### HOW TO COMPLETE THIS TASK
Among the records below, find the line with "S23I overlaid on" and the line with "H64M and F26V around target F66, F71 and I88.". Set down both and every line between, exactly and with no pictures, but nothing else.
■ ■ ■ ■ ■ ■ ■
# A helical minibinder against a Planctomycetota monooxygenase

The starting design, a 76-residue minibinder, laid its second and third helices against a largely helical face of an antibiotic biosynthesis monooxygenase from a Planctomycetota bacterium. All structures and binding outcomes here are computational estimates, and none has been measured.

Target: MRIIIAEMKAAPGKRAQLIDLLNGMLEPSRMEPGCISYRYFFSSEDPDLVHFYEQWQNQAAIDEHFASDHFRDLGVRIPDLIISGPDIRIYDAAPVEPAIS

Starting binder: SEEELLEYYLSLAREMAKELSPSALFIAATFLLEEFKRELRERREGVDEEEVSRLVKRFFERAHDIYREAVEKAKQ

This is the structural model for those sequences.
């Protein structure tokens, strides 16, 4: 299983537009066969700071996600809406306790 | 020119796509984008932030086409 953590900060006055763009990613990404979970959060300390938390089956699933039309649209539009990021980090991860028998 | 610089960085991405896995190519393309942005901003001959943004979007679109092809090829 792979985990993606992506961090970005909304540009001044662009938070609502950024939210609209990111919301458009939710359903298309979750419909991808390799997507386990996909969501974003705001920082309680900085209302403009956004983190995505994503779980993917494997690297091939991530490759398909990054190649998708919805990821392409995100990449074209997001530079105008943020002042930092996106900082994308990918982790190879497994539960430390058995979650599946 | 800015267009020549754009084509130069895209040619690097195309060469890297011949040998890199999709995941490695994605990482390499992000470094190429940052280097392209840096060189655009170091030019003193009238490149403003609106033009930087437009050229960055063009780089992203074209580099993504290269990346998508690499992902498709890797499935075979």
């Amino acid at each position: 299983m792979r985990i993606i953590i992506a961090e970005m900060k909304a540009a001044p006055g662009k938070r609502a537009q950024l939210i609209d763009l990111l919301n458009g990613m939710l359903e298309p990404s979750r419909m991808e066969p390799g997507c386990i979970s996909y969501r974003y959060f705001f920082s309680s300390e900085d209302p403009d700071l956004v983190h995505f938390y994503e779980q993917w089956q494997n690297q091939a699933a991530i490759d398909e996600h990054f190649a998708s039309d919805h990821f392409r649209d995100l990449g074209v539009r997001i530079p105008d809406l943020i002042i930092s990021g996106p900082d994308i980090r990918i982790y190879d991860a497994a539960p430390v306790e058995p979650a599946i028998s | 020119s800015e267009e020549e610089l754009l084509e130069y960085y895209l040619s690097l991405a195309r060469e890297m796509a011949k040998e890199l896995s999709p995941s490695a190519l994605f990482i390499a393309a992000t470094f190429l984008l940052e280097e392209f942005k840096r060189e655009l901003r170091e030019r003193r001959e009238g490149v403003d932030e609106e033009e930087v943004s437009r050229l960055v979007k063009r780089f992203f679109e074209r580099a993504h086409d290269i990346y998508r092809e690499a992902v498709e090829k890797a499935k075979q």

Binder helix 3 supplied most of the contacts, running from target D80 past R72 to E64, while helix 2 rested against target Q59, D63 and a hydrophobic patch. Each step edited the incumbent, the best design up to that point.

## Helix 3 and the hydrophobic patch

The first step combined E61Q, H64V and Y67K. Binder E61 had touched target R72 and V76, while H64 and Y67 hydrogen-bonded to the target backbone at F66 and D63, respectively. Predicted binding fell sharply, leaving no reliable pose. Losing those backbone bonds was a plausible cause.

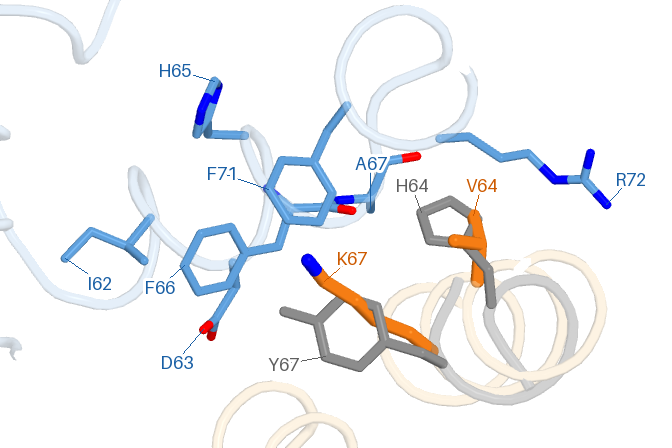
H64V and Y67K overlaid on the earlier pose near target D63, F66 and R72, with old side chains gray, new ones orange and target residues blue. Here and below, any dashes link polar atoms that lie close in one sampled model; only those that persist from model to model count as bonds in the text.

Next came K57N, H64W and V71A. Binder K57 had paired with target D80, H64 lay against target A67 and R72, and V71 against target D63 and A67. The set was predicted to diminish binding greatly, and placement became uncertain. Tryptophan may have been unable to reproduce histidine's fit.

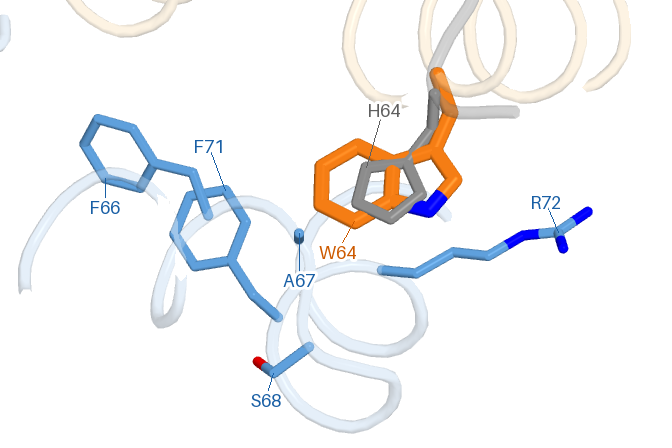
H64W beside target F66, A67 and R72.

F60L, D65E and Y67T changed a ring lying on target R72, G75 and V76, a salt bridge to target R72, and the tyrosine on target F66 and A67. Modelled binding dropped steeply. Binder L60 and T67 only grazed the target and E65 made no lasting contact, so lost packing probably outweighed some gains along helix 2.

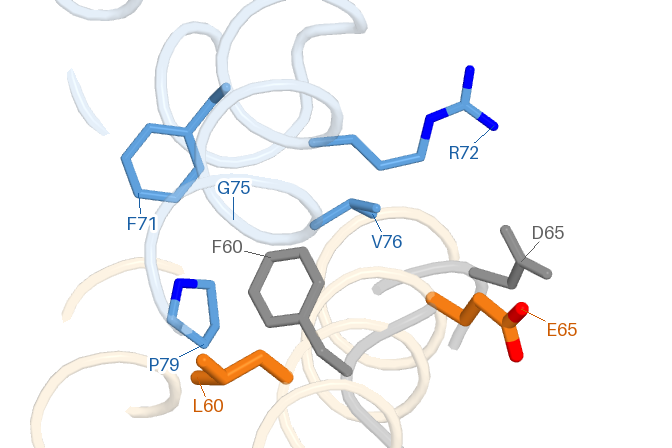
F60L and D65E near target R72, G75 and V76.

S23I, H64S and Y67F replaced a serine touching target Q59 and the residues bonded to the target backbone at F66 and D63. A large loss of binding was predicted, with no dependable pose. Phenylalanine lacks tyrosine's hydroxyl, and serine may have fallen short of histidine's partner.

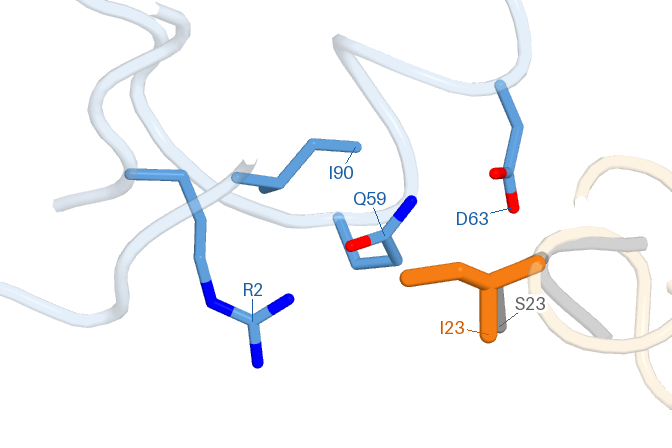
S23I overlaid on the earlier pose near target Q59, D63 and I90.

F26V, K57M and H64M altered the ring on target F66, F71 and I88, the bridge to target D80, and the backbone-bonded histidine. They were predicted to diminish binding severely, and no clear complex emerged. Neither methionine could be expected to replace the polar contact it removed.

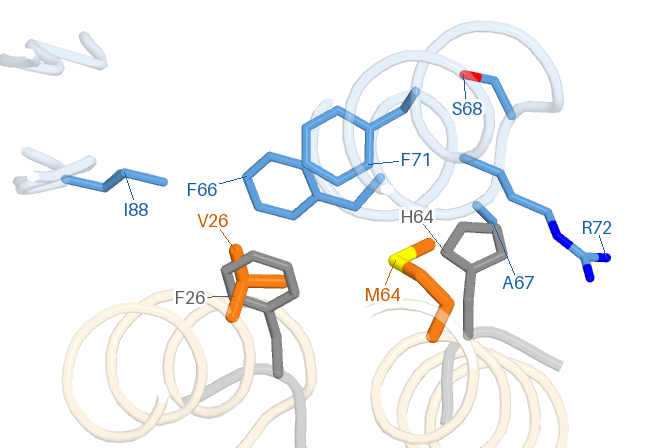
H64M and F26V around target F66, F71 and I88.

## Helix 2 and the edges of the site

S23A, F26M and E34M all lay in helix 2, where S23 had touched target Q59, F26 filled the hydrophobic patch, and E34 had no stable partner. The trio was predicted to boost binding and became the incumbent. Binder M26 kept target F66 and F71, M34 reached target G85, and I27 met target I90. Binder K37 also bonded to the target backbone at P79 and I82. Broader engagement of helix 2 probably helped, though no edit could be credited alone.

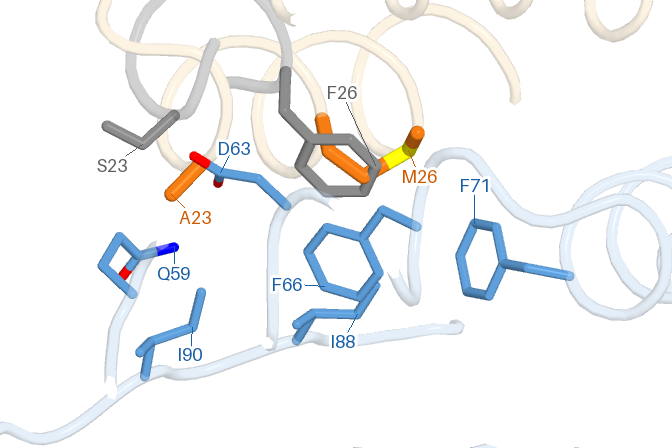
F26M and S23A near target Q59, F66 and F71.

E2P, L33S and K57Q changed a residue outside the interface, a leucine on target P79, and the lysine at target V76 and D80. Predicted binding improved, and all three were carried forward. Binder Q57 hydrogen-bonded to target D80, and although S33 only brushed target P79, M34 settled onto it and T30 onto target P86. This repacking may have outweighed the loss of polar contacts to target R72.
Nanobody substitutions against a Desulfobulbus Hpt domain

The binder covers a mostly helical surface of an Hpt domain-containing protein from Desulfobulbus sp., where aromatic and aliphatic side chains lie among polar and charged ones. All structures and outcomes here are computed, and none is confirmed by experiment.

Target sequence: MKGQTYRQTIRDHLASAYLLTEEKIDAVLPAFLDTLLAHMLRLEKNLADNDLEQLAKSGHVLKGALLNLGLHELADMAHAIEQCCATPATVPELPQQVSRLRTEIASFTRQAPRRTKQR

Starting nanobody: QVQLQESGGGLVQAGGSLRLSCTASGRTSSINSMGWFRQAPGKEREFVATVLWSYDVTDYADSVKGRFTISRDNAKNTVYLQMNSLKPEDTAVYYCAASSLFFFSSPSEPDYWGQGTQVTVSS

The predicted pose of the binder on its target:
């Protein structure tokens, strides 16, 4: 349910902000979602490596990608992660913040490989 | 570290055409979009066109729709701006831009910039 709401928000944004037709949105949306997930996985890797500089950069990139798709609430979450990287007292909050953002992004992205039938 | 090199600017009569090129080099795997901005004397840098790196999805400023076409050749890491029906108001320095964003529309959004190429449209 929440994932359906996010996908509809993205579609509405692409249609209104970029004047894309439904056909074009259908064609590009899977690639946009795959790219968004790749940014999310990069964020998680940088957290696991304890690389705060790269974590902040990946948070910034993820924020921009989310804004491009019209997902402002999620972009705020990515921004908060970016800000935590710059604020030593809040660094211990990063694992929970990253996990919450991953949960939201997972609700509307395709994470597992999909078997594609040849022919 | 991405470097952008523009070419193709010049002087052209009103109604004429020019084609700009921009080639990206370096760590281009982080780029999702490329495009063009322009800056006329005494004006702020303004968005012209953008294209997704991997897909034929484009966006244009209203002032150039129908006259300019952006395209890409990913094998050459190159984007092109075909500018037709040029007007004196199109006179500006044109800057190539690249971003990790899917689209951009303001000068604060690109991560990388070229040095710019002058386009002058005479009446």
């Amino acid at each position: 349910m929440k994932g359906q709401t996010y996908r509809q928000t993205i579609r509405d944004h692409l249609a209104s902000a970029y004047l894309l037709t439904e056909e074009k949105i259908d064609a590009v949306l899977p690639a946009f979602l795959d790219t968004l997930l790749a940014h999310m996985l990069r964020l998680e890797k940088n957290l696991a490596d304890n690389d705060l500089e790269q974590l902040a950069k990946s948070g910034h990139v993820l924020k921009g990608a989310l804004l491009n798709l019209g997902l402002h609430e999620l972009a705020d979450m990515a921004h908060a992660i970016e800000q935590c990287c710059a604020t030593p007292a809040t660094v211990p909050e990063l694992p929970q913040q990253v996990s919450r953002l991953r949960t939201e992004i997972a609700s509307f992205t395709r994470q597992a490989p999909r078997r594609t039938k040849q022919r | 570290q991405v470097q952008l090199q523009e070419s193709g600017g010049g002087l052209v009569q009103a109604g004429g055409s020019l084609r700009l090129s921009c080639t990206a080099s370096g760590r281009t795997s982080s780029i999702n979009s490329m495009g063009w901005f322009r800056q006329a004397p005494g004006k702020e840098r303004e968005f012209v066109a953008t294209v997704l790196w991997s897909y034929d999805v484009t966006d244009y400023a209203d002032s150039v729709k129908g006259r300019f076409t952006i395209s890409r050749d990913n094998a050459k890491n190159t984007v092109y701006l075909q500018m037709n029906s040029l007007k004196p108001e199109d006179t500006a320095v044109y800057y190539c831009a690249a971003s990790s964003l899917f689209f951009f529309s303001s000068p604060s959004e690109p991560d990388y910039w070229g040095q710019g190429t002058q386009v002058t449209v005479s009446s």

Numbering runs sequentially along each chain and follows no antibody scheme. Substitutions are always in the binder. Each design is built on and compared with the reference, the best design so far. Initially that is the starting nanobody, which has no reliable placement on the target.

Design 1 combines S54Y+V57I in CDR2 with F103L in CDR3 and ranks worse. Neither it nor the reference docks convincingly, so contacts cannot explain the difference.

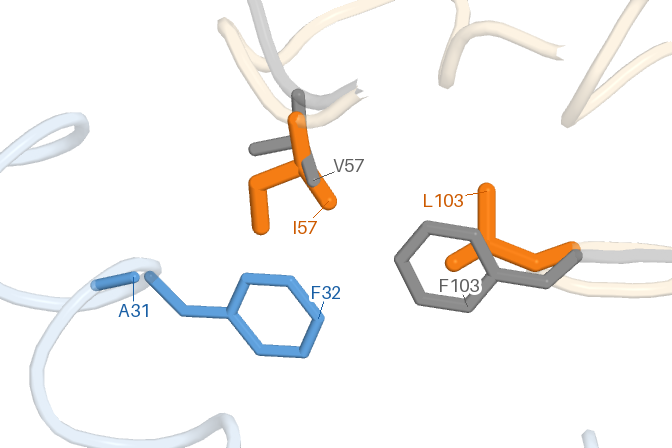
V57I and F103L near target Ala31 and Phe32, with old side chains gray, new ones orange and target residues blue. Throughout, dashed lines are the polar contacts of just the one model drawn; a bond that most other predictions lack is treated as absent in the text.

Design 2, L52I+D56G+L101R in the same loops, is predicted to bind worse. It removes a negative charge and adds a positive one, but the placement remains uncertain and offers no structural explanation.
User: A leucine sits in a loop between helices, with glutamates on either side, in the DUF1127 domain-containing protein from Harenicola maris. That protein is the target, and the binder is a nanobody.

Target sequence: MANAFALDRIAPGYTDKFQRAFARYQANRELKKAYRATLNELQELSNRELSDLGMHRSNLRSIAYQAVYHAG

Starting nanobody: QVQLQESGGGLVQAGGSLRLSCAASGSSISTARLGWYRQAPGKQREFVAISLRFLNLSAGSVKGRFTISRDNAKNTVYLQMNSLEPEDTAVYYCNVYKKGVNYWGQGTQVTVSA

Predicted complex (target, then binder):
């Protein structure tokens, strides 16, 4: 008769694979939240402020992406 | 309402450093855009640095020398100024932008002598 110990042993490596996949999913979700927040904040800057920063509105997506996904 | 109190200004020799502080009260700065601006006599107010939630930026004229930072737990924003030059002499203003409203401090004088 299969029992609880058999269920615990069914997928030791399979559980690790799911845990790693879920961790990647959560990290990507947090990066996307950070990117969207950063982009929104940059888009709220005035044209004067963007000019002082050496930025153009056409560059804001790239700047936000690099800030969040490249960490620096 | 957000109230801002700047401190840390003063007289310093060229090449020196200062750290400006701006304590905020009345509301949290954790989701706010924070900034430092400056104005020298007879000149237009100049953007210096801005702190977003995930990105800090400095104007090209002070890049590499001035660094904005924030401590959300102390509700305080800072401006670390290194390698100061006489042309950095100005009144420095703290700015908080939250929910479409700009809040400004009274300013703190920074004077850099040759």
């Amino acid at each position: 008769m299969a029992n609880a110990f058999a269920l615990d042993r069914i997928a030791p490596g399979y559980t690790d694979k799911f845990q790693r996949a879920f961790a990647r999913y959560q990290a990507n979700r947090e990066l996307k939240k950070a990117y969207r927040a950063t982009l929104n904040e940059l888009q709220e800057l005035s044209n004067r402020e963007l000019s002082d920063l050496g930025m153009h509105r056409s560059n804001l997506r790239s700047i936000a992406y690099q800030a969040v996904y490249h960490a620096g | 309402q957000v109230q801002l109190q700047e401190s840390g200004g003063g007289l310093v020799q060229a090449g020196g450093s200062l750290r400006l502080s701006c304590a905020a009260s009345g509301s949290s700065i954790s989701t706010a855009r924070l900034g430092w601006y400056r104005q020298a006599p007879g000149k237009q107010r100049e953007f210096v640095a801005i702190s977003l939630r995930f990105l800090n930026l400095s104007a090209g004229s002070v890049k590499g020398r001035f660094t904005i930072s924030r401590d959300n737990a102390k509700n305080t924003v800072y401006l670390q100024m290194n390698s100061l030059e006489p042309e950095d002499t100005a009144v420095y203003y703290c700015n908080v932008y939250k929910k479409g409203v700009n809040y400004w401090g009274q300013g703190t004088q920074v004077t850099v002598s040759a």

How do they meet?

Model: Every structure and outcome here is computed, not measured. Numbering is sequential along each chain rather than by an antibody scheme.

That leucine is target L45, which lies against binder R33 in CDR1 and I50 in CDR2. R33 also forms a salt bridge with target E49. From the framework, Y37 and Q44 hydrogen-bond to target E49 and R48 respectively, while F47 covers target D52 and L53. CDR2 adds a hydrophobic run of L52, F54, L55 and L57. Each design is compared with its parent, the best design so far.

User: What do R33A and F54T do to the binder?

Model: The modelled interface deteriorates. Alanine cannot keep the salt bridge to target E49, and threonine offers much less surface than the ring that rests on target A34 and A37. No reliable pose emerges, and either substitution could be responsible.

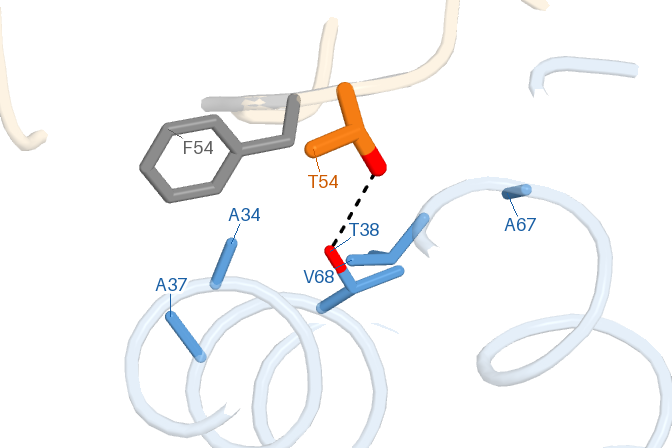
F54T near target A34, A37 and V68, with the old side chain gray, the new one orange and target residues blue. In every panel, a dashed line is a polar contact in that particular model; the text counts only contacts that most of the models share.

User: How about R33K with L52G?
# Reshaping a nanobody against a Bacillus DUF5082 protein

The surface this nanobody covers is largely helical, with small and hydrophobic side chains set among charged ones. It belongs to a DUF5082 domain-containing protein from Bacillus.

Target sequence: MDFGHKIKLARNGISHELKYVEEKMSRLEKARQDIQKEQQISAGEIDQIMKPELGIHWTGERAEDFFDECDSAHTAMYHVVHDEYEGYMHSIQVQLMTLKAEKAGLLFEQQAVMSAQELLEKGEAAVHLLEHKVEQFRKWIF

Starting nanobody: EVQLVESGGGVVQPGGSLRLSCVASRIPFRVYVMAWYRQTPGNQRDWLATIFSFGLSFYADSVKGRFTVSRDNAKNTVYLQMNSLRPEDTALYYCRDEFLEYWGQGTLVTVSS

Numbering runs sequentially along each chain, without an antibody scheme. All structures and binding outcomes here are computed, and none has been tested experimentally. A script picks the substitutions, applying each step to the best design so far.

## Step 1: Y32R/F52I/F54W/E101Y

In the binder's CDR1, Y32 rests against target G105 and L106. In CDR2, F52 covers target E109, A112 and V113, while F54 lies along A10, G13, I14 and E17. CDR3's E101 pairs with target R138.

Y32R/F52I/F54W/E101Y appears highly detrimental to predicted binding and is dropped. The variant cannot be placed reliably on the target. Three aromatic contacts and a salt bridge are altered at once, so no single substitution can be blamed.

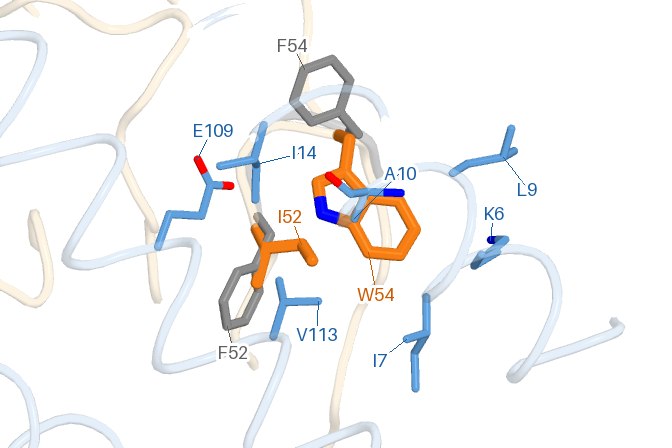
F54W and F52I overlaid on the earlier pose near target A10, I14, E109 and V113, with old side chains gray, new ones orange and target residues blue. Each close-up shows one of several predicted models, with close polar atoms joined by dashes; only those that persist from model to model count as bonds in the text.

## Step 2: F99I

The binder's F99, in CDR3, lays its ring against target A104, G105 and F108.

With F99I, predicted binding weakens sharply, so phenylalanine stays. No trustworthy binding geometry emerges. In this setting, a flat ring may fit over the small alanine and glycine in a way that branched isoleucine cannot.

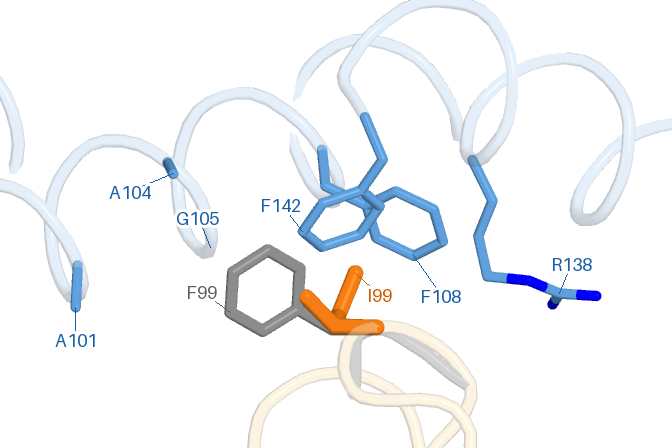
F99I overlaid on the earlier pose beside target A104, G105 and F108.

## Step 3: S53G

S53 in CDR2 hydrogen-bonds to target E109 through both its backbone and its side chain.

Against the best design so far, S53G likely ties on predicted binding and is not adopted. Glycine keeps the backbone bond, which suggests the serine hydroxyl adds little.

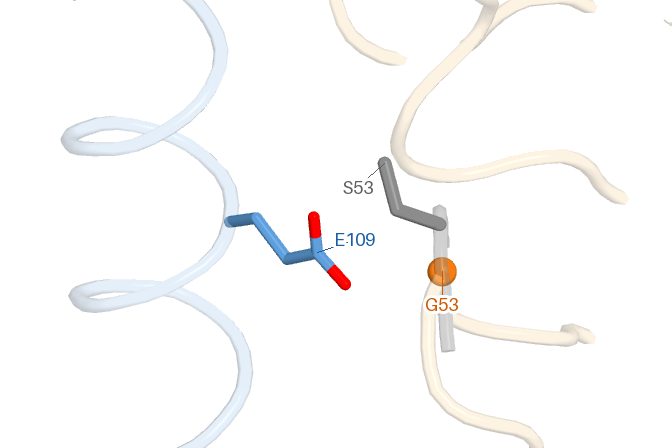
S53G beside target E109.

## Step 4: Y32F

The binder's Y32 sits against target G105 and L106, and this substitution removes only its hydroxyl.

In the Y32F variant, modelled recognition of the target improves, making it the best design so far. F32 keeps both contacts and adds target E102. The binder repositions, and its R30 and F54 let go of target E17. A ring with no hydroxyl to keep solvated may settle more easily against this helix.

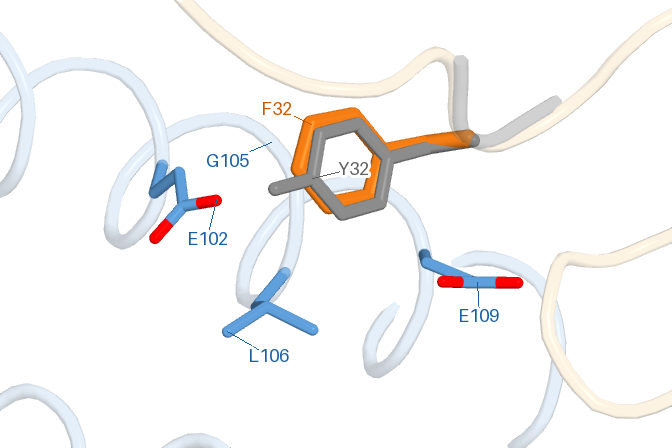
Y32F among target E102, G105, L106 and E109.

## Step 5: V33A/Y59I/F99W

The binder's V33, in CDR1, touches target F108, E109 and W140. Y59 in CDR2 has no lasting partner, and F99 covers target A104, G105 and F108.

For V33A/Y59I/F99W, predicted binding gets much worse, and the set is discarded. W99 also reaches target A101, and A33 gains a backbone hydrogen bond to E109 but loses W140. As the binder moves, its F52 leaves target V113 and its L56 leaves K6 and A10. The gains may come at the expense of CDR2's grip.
■ ■ ■ ■ ■ ■ ■
### EXERCISE SOLUTION
S23I overlaid on the earlier pose near target Q59, D63 and I90.

F26V, K57M and H64M altered the ring on target F66, F71 and I88, the bridge to target D80, and the backbone-bonded histidine. They were predicted to diminish binding severely, and no clear complex emerged. Neither methionine could be expected to replace the polar contact it removed.

H64M and F26V around target F66, F71 and I88.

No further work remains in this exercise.